#### Source data ####
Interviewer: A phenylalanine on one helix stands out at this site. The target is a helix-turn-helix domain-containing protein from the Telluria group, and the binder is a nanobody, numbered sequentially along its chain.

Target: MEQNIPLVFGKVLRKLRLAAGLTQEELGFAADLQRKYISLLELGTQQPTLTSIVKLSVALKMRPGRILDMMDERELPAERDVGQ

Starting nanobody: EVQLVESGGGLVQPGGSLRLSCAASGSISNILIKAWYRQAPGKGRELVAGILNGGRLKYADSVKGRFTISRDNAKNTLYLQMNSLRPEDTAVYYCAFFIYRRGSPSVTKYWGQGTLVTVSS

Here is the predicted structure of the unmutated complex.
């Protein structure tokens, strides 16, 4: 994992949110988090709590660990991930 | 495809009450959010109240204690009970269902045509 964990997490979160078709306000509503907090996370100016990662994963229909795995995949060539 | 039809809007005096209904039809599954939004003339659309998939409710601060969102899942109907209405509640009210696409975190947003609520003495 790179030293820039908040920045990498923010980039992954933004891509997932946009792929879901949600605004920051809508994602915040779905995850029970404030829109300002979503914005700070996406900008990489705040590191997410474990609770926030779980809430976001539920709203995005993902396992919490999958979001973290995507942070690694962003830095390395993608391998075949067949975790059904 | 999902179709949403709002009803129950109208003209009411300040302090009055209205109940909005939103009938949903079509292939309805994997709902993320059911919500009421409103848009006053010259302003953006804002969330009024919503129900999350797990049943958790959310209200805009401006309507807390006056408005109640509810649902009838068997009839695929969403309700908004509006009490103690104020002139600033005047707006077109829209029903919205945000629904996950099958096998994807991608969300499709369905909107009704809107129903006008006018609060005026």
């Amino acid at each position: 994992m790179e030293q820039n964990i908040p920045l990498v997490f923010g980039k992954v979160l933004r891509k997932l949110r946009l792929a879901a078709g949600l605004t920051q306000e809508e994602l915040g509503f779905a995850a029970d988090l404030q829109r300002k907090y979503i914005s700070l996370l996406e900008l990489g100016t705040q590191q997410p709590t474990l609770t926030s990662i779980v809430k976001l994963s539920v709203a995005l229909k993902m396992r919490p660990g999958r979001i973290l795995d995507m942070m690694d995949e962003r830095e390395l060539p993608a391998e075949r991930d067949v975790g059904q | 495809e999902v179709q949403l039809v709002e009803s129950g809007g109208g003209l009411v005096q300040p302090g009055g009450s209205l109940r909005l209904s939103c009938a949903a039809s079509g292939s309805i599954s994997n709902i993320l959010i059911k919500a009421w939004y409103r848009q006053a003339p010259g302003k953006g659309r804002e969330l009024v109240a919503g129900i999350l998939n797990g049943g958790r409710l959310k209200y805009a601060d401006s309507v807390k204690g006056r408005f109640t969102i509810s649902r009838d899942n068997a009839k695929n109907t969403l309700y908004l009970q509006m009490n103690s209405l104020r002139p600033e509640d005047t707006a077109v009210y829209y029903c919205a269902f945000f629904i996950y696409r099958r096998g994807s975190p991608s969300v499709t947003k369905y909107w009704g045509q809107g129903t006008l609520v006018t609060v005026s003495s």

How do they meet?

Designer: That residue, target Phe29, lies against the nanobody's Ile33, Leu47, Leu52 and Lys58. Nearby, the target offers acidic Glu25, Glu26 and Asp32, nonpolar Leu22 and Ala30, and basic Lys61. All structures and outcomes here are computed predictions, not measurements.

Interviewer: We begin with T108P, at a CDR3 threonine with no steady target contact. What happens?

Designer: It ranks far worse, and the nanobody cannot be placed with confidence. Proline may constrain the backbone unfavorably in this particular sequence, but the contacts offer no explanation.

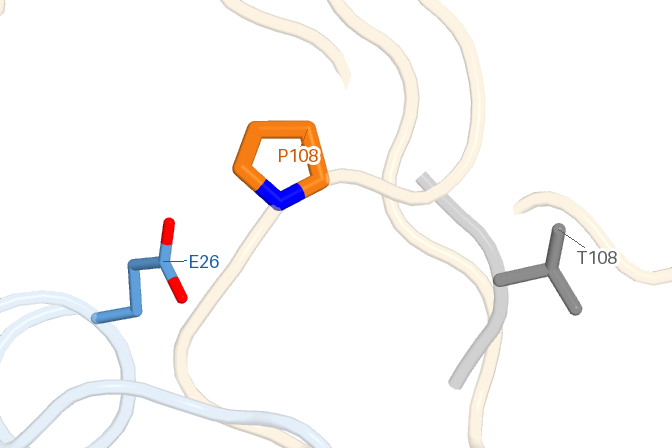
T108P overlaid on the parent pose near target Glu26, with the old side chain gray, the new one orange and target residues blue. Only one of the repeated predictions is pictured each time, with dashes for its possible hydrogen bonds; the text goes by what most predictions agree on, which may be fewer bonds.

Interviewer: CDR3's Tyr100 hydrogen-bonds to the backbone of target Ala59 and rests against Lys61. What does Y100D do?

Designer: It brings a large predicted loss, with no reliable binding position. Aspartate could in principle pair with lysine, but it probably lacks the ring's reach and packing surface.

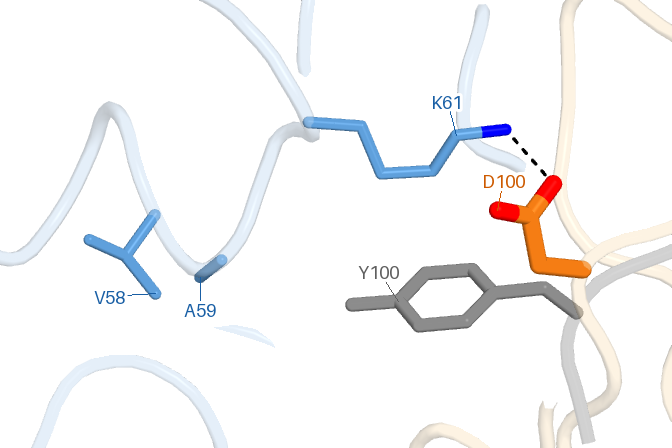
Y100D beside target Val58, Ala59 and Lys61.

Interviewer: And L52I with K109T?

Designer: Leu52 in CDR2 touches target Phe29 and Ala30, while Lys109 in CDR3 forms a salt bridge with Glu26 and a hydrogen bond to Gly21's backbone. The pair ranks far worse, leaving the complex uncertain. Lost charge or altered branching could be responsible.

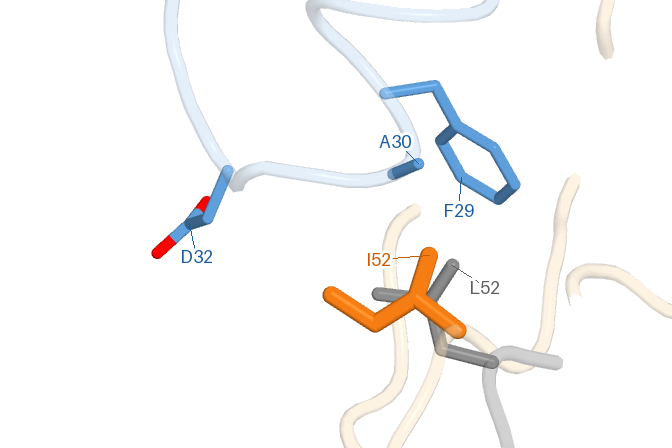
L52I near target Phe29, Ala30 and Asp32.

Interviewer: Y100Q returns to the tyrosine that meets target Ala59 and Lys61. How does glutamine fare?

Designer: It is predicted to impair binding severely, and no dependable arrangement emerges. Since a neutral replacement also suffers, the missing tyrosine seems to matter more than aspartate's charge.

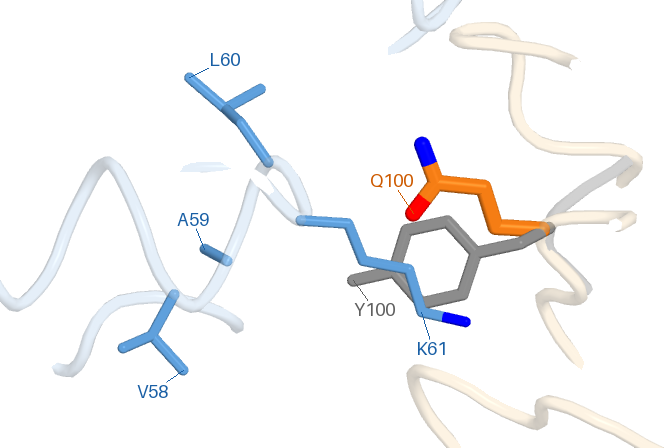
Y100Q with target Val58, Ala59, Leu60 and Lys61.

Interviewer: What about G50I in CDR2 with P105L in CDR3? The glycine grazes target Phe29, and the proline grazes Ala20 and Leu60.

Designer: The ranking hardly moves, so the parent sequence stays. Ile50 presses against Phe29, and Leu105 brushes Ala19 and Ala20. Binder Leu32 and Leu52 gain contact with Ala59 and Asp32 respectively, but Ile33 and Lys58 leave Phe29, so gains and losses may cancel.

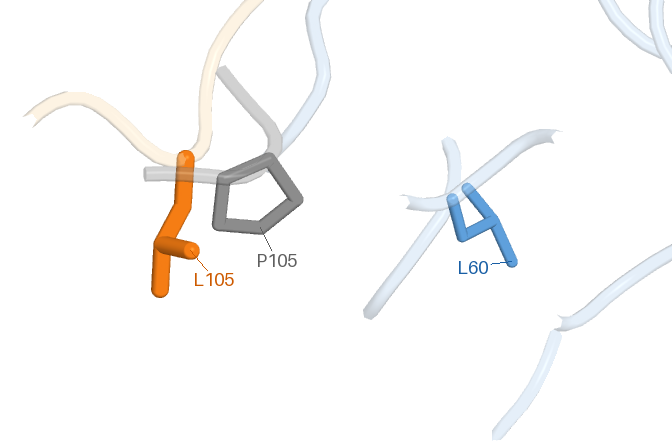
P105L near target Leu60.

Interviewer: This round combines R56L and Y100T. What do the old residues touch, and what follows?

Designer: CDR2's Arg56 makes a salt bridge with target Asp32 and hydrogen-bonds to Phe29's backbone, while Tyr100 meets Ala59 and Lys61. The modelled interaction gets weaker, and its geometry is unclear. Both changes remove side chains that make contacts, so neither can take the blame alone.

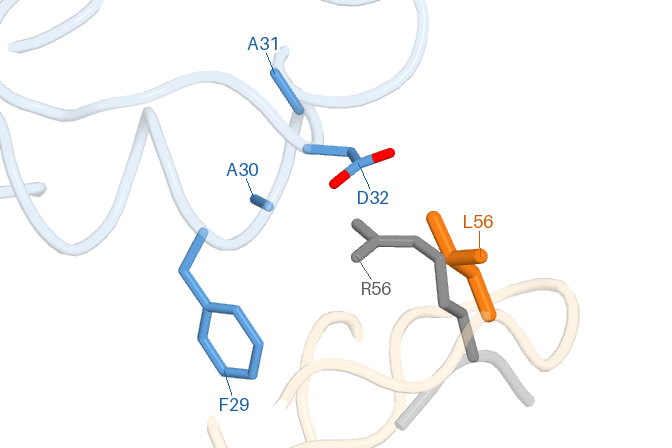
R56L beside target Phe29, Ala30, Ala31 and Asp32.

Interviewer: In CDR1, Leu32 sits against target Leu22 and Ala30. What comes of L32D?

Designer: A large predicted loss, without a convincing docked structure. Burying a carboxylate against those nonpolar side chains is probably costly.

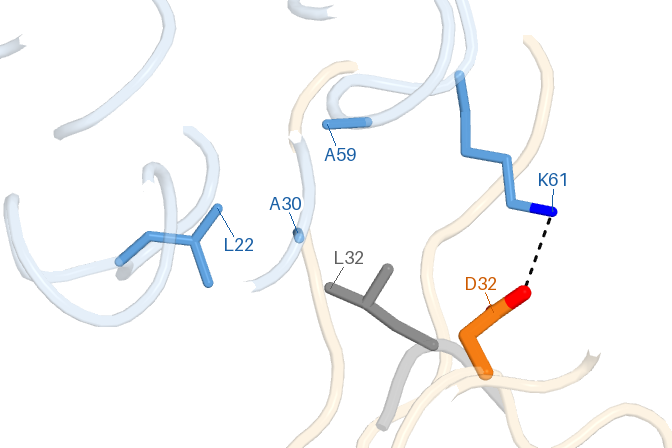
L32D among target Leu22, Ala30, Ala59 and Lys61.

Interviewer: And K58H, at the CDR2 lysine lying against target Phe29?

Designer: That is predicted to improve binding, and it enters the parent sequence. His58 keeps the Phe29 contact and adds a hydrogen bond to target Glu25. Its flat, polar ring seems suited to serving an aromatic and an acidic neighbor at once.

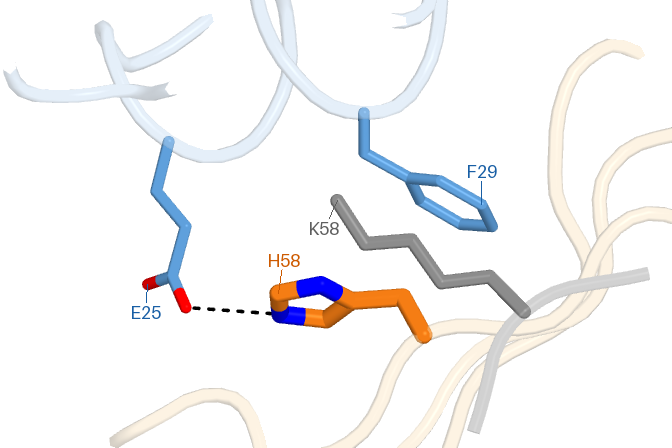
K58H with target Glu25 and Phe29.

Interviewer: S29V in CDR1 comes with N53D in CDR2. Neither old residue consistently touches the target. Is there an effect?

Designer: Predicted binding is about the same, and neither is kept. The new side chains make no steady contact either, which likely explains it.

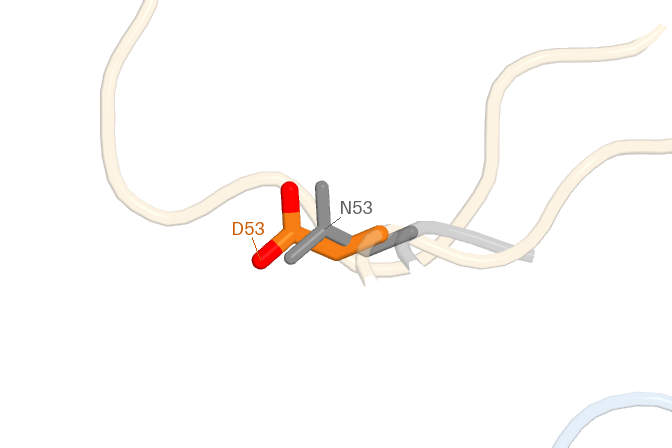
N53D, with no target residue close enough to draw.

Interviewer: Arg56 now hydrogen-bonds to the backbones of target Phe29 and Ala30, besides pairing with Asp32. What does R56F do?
####
# Your task
For this exercise, return exactly the lines above from the line with "Designer: The ranking" through the line with "Interviewer: And K58H, at", both included. Do not copy the pictures.

# Response to the task
Designer: The ranking hardly moves, so the parent sequence stays. Ile50 presses against Phe29, and Leu105 brushes Ala19 and Ala20. Binder Leu32 and Leu52 gain contact with Ala59 and Asp32 respectively, but Ile33 and Lys58 leave Phe29, so gains and losses may cancel.

P105L near target Leu60.

Interviewer: This round combines R56L and Y100T. What do the old residues touch, and what follows?

Designer: CDR2's Arg56 makes a salt bridge with target Asp32 and hydrogen-bonds to Phe29's backbone, while Tyr100 meets Ala59 and Lys61. The modelled interaction gets weaker, and its geometry is unclear. Both changes remove side chains that make contacts, so neither can take the blame alone.

R56L beside target Phe29, Ala30, Ala31 and Asp32.

Interviewer: In CDR1, Leu32 sits against target Leu22 and Ala30. What comes of L32D?

Designer: A large predicted loss, without a convincing docked structure. Burying a carboxylate against those nonpolar side chains is probably costly.

L32D among target Leu22, Ala30, Ala59 and Lys61.

Interviewer: And K58H, at the CDR2 lysine lying against target Phe29?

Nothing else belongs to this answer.